**EXERCISE OBJECTIVE:**
For this exercise, report every line of the material that includes "stabilisation".

**RECORDS PROVIDED:**
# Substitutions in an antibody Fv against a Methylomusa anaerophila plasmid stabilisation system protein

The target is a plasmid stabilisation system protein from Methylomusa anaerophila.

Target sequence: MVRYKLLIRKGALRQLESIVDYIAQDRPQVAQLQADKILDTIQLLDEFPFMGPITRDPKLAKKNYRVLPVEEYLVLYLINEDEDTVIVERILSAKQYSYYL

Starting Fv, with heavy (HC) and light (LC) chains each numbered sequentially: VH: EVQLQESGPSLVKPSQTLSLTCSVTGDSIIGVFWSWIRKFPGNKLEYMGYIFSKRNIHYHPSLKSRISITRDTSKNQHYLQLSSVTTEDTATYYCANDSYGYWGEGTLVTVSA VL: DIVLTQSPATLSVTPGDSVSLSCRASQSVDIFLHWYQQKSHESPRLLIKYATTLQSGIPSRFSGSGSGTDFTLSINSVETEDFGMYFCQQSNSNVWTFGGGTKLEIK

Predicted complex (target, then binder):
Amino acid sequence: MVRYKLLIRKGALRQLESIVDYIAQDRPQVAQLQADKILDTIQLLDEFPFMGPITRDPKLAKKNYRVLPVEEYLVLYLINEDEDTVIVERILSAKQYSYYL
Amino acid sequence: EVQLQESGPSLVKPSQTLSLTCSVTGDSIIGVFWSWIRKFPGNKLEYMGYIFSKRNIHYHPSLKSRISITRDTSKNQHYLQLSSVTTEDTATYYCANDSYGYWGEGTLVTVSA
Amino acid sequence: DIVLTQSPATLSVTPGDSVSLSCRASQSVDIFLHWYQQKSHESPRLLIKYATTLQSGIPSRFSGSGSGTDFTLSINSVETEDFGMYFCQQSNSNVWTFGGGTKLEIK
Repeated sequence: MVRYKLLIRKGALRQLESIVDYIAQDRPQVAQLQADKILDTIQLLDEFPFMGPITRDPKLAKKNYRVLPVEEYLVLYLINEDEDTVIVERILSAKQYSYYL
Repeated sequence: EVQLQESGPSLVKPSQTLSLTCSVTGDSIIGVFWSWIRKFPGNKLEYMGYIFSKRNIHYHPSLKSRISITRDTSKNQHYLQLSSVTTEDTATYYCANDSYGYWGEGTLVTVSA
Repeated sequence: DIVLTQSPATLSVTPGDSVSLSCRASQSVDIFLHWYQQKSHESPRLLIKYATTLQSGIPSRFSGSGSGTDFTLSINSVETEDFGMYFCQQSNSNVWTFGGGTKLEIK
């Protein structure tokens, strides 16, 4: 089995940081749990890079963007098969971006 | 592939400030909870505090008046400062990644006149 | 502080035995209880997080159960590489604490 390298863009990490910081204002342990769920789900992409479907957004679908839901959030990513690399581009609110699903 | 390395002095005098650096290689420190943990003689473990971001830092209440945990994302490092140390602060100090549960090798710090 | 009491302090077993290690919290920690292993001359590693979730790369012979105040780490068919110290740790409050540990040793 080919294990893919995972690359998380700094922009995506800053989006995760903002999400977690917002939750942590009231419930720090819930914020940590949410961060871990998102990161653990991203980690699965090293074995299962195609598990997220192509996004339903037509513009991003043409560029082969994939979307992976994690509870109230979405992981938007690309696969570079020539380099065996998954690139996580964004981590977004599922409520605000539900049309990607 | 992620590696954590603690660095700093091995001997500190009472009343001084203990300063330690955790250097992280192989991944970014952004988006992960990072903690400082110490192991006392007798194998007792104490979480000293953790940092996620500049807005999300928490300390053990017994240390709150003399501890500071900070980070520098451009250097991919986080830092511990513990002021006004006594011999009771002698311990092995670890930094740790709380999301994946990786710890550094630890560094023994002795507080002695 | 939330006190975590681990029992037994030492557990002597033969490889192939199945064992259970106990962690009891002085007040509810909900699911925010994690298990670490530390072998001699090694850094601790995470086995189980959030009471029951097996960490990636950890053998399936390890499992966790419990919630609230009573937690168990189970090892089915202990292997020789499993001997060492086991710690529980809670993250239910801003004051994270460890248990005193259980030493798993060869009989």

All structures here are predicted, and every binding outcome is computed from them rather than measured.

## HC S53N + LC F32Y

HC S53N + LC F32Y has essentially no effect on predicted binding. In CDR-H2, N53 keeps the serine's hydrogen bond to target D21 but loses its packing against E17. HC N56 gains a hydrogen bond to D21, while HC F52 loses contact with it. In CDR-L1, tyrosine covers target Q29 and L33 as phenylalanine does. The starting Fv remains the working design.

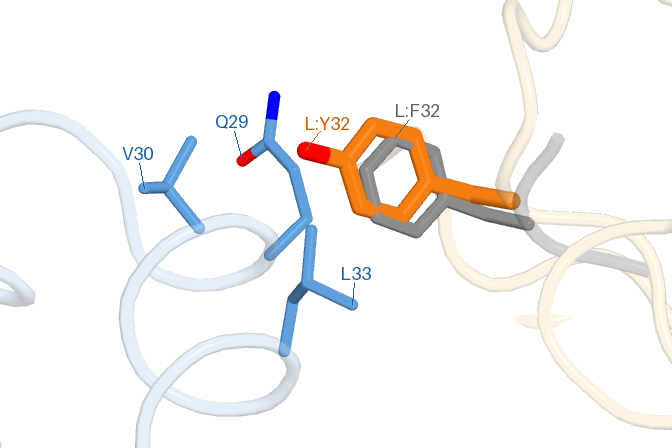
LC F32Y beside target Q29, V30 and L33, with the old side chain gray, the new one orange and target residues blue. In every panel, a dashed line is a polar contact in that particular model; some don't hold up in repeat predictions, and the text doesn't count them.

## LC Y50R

**EXERCISE ANSWER:**
# Substitutions in an antibody Fv against a Methylomusa anaerophila plasmid stabilisation system protein
The target is a plasmid stabilisation system protein from Methylomusa anaerophila.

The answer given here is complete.